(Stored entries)
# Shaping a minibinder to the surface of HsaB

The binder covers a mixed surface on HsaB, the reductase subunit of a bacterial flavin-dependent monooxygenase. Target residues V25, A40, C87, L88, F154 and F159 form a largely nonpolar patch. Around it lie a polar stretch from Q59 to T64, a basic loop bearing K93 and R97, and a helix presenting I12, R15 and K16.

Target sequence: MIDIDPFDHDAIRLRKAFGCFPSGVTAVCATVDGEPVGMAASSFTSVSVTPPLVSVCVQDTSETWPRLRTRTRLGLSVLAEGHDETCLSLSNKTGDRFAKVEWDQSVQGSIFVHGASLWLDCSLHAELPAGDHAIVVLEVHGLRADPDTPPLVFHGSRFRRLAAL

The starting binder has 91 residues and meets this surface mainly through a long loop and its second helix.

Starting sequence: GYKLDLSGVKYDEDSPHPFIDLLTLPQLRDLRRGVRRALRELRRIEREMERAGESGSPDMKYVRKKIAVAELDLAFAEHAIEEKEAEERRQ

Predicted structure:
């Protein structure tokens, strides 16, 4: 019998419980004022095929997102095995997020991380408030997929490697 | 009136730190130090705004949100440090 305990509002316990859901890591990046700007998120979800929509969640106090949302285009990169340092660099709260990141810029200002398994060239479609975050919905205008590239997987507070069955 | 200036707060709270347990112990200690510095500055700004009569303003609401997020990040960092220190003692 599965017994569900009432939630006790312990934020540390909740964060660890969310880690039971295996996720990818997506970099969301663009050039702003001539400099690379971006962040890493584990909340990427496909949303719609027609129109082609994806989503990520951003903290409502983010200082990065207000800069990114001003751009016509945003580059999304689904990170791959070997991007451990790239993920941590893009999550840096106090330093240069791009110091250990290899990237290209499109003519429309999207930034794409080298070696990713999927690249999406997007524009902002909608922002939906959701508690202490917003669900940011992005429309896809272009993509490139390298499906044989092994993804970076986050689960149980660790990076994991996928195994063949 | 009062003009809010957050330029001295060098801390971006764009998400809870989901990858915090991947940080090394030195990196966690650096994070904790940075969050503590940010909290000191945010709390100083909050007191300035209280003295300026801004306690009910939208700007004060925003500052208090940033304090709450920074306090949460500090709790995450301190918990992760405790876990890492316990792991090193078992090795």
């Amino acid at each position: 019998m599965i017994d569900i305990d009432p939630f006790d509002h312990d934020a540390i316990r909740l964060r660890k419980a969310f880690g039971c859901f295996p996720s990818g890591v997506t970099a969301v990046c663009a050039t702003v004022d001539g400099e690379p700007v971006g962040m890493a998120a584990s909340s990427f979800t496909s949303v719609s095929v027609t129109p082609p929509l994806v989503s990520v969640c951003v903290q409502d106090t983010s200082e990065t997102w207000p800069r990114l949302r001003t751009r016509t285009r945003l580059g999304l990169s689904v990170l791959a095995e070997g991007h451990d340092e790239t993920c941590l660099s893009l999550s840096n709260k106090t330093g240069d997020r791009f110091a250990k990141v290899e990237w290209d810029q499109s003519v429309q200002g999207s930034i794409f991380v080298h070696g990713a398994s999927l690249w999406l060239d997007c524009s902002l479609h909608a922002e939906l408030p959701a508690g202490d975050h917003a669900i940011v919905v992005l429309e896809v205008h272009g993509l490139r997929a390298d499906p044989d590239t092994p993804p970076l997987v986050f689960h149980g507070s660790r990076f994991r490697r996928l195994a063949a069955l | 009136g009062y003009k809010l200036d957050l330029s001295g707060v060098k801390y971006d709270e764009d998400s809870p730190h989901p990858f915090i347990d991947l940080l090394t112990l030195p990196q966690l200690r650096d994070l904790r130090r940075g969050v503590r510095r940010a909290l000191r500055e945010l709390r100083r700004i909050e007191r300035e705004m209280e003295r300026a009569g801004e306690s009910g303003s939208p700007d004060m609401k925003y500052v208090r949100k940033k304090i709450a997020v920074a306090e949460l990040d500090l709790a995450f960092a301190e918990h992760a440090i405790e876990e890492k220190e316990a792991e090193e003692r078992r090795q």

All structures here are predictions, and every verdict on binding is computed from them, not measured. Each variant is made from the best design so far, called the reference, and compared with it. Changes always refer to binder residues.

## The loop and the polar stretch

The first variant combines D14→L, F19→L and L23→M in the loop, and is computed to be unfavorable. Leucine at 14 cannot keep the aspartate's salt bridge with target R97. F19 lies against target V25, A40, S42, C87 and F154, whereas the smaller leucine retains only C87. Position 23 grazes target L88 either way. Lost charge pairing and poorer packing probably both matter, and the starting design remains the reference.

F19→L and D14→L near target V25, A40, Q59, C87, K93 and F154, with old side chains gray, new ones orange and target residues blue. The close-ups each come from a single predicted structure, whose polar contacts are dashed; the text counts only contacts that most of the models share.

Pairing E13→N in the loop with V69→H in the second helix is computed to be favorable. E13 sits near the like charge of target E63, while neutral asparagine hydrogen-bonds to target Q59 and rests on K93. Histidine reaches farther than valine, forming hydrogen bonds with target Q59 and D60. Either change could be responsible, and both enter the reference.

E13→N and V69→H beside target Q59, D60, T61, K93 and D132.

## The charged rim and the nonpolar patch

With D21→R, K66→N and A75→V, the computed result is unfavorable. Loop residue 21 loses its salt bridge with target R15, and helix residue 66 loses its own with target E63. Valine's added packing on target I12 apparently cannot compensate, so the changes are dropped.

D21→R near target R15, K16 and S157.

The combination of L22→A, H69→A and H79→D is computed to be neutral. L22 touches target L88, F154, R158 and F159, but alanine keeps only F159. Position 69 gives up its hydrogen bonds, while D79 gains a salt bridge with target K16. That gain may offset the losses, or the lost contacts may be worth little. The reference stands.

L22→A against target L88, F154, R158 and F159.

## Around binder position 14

#### Task brief
Every line of the data above should be reproduced word for word.

#### Written reply
# Shaping a minibinder to the surface of HsaB

The binder covers a mixed surface on HsaB, the reductase subunit of a bacterial flavin-dependent monooxygenase. Target residues V25, A40, C87, L88, F154 and F159 form a largely nonpolar patch. Around it lie a polar stretch from Q59 to T64, a basic loop bearing K93 and R97, and a helix presenting I12, R15 and K16.

Target sequence: MIDIDPFDHDAIRLRKAFGCFPSGVTAVCATVDGEPVGMAASSFTSVSVTPPLVSVCVQDTSETWPRLRTRTRLGLSVLAEGHDETCLSLSNKTGDRFAKVEWDQSVQGSIFVHGASLWLDCSLHAELPAGDHAIVVLEVHGLRADPDTPPLVFHGSRFRRLAAL

The starting binder has 91 residues and meets this surface mainly through a long loop and its second helix.

Starting sequence: GYKLDLSGVKYDEDSPHPFIDLLTLPQLRDLRRGVRRALRELRRIEREMERAGESGSPDMKYVRKKIAVAELDLAFAEHAIEEKEAEERRQ

Predicted structure:
């Protein structure tokens, strides 16, 4: 019998419980004022095929997102095995997020991380408030997929490697 | 009136730190130090705004949100440090 305990509002316990859901890591990046700007998120979800929509969640106090949302285009990169340092660099709260990141810029200002398994060239479609975050919905205008590239997987507070069955 | 200036707060709270347990112990200690510095500055700004009569303003609401997020990040960092220190003692 599965017994569900009432939630006790312990934020540390909740964060660890969310880690039971295996996720990818997506970099969301663009050039702003001539400099690379971006962040890493584990909340990427496909949303719609027609129109082609994806989503990520951003903290409502983010200082990065207000800069990114001003751009016509945003580059999304689904990170791959070997991007451990790239993920941590893009999550840096106090330093240069791009110091250990290899990237290209499109003519429309999207930034794409080298070696990713999927690249999406997007524009902002909608922002939906959701508690202490917003669900940011992005429309896809272009993509490139390298499906044989092994993804970076986050689960149980660790990076994991996928195994063949 | 009062003009809010957050330029001295060098801390971006764009998400809870989901990858915090991947940080090394030195990196966690650096994070904790940075969050503590940010909290000191945010709390100083909050007191300035209280003295300026801004306690009910939208700007004060925003500052208090940033304090709450920074306090949460500090709790995450301190918990992760405790876990890492316990792991090193078992090795």
């Amino acid at each position: 019998m599965i017994d569900i305990d009432p939630f006790d509002h312990d934020a540390i316990r909740l964060r660890k419980a969310f880690g039971c859901f295996p996720s990818g890591v997506t970099a969301v990046c663009a050039t702003v004022d001539g400099e690379p700007v971006g962040m890493a998120a584990s909340s990427f979800t496909s949303v719609s095929v027609t129109p082609p929509l994806v989503s990520v969640c951003v903290q409502d106090t983010s200082e990065t997102w207000p800069r990114l949302r001003t751009r016509t285009r945003l580059g999304l990169s689904v990170l791959a095995e070997g991007h451990d340092e790239t993920c941590l660099s893009l999550s840096n709260k106090t330093g240069d997020r791009f110091a250990k990141v290899e990237w290209d810029q499109s003519v429309q200002g999207s930034i794409f991380v080298h070696g990713a398994s999927l690249w999406l060239d997007c524009s902002l479609h909608a922002e939906l408030p959701a508690g202490d975050h917003a669900i940011v919905v992005l429309e896809v205008h272009g993509l490139r997929a390298d499906p044989d590239t092994p993804p970076l997987v986050f689960h149980g507070s660790r990076f994991r490697r996928l195994a063949a069955l | 009136g009062y003009k809010l200036d957050l330029s001295g707060v060098k801390y971006d709270e764009d998400s809870p730190h989901p990858f915090i347990d991947l940080l090394t112990l030195p990196q966690l200690r650096d994070l904790r130090r940075g969050v503590r510095r940010a909290l000191r500055e945010l709390r100083r700004i909050e007191r300035e705004m209280e003295r300026a009569g801004e306690s009910g303003s939208p700007d004060m609401k925003y500052v208090r949100k940033k304090i709450a997020v920074a306090e949460l990040d500090l709790a995450f960092a301190e918990h992760a440090i405790e876990e890492k220190e316990a792991e090193e003692r078992r090795q």

All structures here are predictions, and every verdict on binding is computed from them, not measured. Each variant is made from the best design so far, called the reference, and compared with it. Changes always refer to binder residues.

## The loop and the polar stretch

The first variant combines D14→L, F19→L and L23→M in the loop, and is computed to be unfavorable. Leucine at 14 cannot keep the aspartate's salt bridge with target R97. F19 lies against target V25, A40, S42, C87 and F154, whereas the smaller leucine retains only C87. Position 23 grazes target L88 either way. Lost charge pairing and poorer packing probably both matter, and the starting design remains the reference.

F19→L and D14→L near target V25, A40, Q59, C87, K93 and F154, with old side chains gray, new ones orange and target residues blue. The close-ups each come from a single predicted structure, whose polar contacts are dashed; the text counts only contacts that most of the models share.

Pairing E13→N in the loop with V69→H in the second helix is computed to be favorable. E13 sits near the like charge of target E63, while neutral asparagine hydrogen-bonds to target Q59 and rests on K93. Histidine reaches farther than valine, forming hydrogen bonds with target Q59 and D60. Either change could be responsible, and both enter the reference.

E13→N and V69→H beside target Q59, D60, T61, K93 and D132.

## The charged rim and the nonpolar patch

With D21→R, K66→N and A75→V, the computed result is unfavorable. Loop residue 21 loses its salt bridge with target R15, and helix residue 66 loses its own with target E63. Valine's added packing on target I12 apparently cannot compensate, so the changes are dropped.

D21→R near target R15, K16 and S157.

The combination of L22→A, H69→A and H79→D is computed to be neutral. L22 touches target L88, F154, R158 and F159, but alanine keeps only F159. Position 69 gives up its hydrogen bonds, while D79 gains a salt bridge with target K16. That gain may offset the losses, or the lost contacts may be worth little. The reference stands.

L22→A against target L88, F154, R158 and F159.

## Around binder position 14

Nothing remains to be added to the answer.